唐津市で心温まるドキュメンタリー映画上映会が開催されました
2026年3月1日、佐賀県唐津市で特別なドキュメンタリー映画『Given ~いま、ここ、にあるしあわせ~』の上映会が行われました。このイベントは、幅広い世代の方々に感動を提供することが目的です。
映画とトークショーの連携
上映後に行われたトークショーの中心となったのは、映画に関わりを持つ井上ご家族の皆さんでした。特に暢(とおる)さんにとって、この日がトークショーデビューとなり、9歳の時に出会った活動への感謝の想いを語りました。若き彼の言葉は、参加者の心に響くものでした。
暢さんは、家族全員での旅行を通じて新しい視点を得たことを明かし、「世界観が広がった」との思いを伝えました。彼は、9歳から20歳になった今、家族との絆の大切さを強調し、障害を持つ自分自身がどのように生きてきたのかを誇らしげに語ります。
特別なラブレター
さらに、トークショーでは、暢さんのお母さんであるしのぶさんが「第1回 世界一のラブレターコンテスト」での受賞を祝される場面もありました。しのぶさんの手紙は、家族への深い愛を表現したもので、参加者全員に温かい感情を呼び起こしました。この時間は、家族の絆がどれほど強いものであるかを再認識させるものでした。
家族のあり方について
理事の柴田氏は、トークショーのオープニングで家族の意味について語り、何が「普通」で何が「特別」であるかを考え直す機会が大切であると語りました。障害や病気は特別視されがちですが、それは彼らの一部であり、日常生活の一側面に過ぎないと伝え、理解と共生の大切さを訴えました。
柴田氏の言葉は、観客それぞれに深い考えを促したことでしょう。「家族それぞれに、幸せのカタチは違う。笑顔になれること自体が、非常に貴重なことだ」との言葉には、多くの共感が寄せられました。
参加者の感想
イベント終了後、参加者からは温かい感想が寄せられました。普段の「普通」がどれほど特別なことか、障害は障害ではなく個性的な特徴であるとの意見が多く、新しい気づきを得たとの声が多くあがりました。

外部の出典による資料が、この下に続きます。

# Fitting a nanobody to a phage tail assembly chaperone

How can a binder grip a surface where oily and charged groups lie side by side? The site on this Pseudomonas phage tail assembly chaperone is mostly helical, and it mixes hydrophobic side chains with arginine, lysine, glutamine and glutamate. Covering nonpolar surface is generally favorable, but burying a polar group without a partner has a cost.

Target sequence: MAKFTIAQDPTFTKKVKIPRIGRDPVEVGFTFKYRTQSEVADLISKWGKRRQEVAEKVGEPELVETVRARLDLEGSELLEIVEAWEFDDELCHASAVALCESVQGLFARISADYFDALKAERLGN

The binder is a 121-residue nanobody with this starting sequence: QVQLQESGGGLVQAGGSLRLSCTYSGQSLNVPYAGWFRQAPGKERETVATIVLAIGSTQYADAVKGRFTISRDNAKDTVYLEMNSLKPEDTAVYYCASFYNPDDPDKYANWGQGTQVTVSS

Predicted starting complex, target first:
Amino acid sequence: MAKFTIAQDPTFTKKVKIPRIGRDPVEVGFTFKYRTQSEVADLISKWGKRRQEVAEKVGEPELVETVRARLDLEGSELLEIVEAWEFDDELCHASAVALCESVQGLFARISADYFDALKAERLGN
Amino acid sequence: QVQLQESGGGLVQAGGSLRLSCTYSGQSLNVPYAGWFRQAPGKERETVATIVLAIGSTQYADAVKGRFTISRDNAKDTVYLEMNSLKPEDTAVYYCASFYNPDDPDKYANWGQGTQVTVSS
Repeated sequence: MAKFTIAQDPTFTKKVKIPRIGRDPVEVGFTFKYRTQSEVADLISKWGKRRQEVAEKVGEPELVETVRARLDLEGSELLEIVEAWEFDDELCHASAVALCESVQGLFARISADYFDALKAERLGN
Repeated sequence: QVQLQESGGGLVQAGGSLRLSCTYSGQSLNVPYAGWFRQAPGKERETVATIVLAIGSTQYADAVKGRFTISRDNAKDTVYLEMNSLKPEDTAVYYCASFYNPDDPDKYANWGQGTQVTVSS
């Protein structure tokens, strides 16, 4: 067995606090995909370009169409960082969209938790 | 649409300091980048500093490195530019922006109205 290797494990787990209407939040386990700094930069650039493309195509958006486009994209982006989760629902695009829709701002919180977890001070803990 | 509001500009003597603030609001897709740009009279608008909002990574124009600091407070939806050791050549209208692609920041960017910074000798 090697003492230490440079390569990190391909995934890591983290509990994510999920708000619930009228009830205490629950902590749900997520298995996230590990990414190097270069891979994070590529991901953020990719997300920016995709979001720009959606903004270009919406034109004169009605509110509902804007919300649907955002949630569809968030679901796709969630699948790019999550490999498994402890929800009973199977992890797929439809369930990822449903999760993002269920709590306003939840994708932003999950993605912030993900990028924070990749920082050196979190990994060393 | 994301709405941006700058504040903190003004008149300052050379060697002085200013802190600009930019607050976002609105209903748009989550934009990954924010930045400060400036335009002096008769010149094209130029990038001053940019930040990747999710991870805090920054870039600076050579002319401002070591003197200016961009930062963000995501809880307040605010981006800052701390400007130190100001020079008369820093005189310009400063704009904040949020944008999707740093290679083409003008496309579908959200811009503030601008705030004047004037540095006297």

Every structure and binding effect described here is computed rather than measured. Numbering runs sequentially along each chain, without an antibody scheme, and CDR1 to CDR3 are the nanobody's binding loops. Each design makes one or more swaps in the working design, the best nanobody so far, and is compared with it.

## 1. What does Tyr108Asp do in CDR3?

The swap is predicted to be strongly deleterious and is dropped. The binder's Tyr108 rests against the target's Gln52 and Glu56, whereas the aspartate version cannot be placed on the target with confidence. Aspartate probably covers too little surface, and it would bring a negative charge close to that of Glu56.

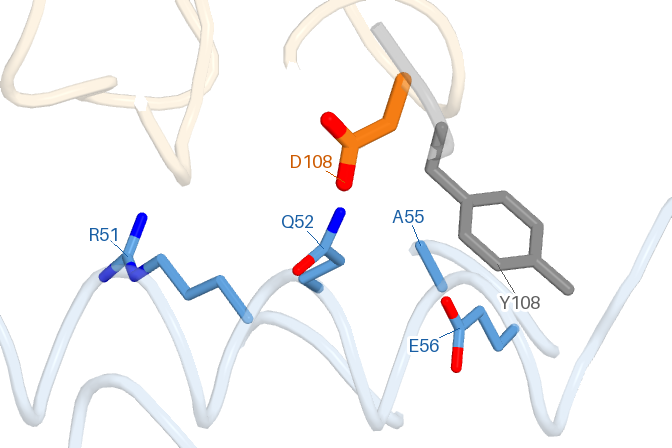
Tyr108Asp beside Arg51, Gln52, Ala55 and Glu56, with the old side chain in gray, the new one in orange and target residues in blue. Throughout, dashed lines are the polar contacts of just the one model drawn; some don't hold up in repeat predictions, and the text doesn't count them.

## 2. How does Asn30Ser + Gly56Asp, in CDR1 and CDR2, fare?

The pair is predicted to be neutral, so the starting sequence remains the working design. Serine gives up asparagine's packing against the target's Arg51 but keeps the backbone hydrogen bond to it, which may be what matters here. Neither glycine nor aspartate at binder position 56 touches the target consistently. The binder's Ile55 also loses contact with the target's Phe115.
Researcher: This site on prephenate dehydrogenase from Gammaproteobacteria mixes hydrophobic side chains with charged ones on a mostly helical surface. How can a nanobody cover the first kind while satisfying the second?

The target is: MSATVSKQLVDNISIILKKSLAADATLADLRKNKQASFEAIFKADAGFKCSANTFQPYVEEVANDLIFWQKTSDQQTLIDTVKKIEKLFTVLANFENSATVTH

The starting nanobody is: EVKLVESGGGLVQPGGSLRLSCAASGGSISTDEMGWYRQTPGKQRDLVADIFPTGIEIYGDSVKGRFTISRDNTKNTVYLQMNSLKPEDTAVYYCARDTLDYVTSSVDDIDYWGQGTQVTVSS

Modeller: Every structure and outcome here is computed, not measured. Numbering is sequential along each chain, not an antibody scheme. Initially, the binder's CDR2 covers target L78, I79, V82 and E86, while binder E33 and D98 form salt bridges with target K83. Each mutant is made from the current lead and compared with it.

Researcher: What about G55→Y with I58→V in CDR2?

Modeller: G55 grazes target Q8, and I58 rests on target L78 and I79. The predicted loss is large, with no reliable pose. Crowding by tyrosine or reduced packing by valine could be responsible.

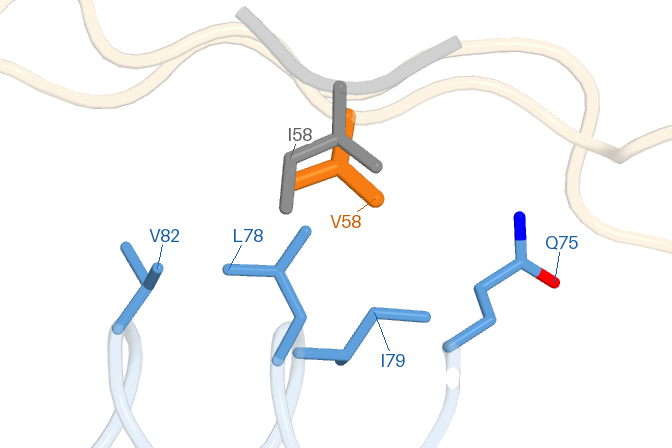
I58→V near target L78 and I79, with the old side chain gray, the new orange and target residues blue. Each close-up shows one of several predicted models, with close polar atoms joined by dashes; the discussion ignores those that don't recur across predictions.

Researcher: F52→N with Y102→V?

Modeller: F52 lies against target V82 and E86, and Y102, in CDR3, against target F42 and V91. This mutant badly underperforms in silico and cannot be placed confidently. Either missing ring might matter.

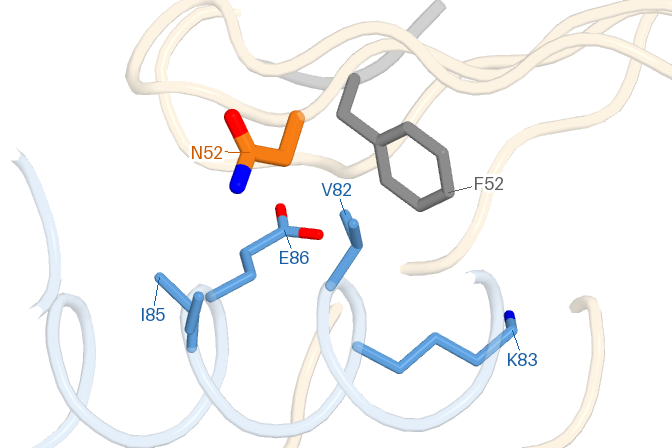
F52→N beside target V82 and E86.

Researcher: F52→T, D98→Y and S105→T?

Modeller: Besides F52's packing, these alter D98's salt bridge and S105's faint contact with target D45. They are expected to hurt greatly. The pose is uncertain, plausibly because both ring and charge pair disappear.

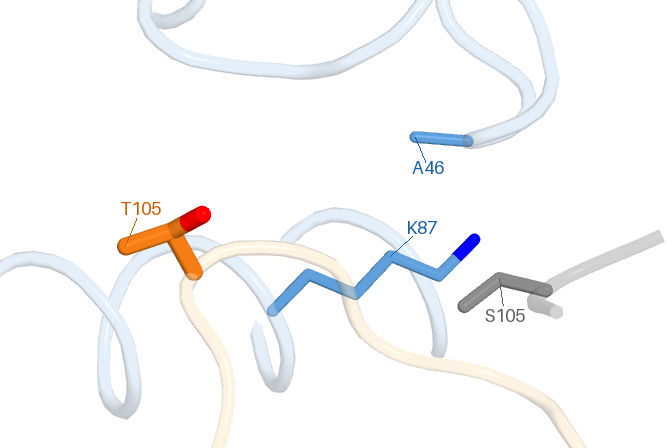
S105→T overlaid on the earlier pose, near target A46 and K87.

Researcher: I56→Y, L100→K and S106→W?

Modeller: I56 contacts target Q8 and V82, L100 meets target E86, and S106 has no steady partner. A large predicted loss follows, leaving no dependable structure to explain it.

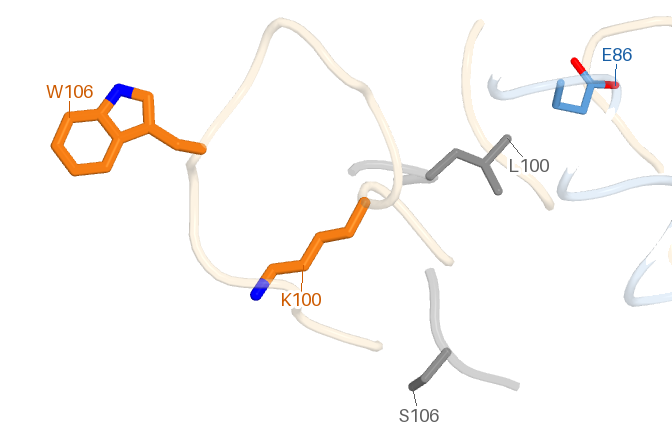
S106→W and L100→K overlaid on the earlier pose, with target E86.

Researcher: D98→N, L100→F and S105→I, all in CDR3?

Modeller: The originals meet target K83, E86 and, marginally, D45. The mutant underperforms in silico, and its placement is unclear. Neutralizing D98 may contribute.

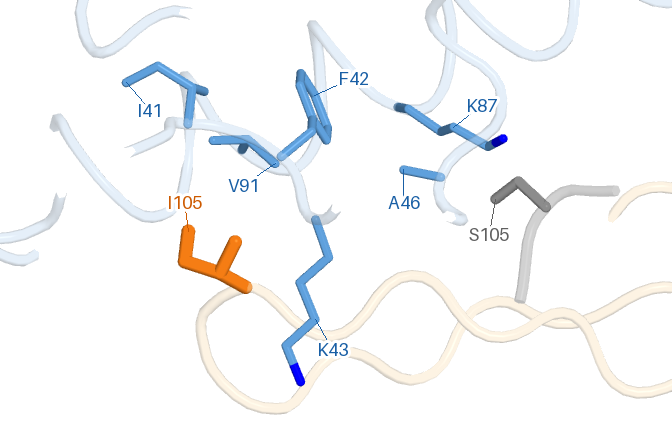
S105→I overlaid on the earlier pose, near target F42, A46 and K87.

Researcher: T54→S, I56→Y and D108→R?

暢さんのヘルパーは、彼が成長した姿を堂々と示したことに感動し、涙したとの報告もありました。しのぶさんも、息子の成長を感じられたことに喜びを表現しました。
映画『Given』について
ドキュメンタリー映画『Given』は、難病を抱える家族をテーマにしたもので、医療や福祉の枠を越えた、家族の大切さや愛という普遍的なテーマに根付いています。この映画は、12年以上にわたる取材を通じて、多様な家族の形を描いています。特に、どうやって幸せを感じるかということに焦点を当てており、観客は彼らの生き様から多くのことを学ぶことができるでしょう。
今後の取り組み
今後も、Hope & Wishは特別支援を必要とする子どもたちとその家族をサポートする取り組みを続けていきます。暢さんのように、様々な重荷を背負いながらも、自分なりの「幸せ」を見出していく家族との対話を通じて、より良い社会を目指していきます。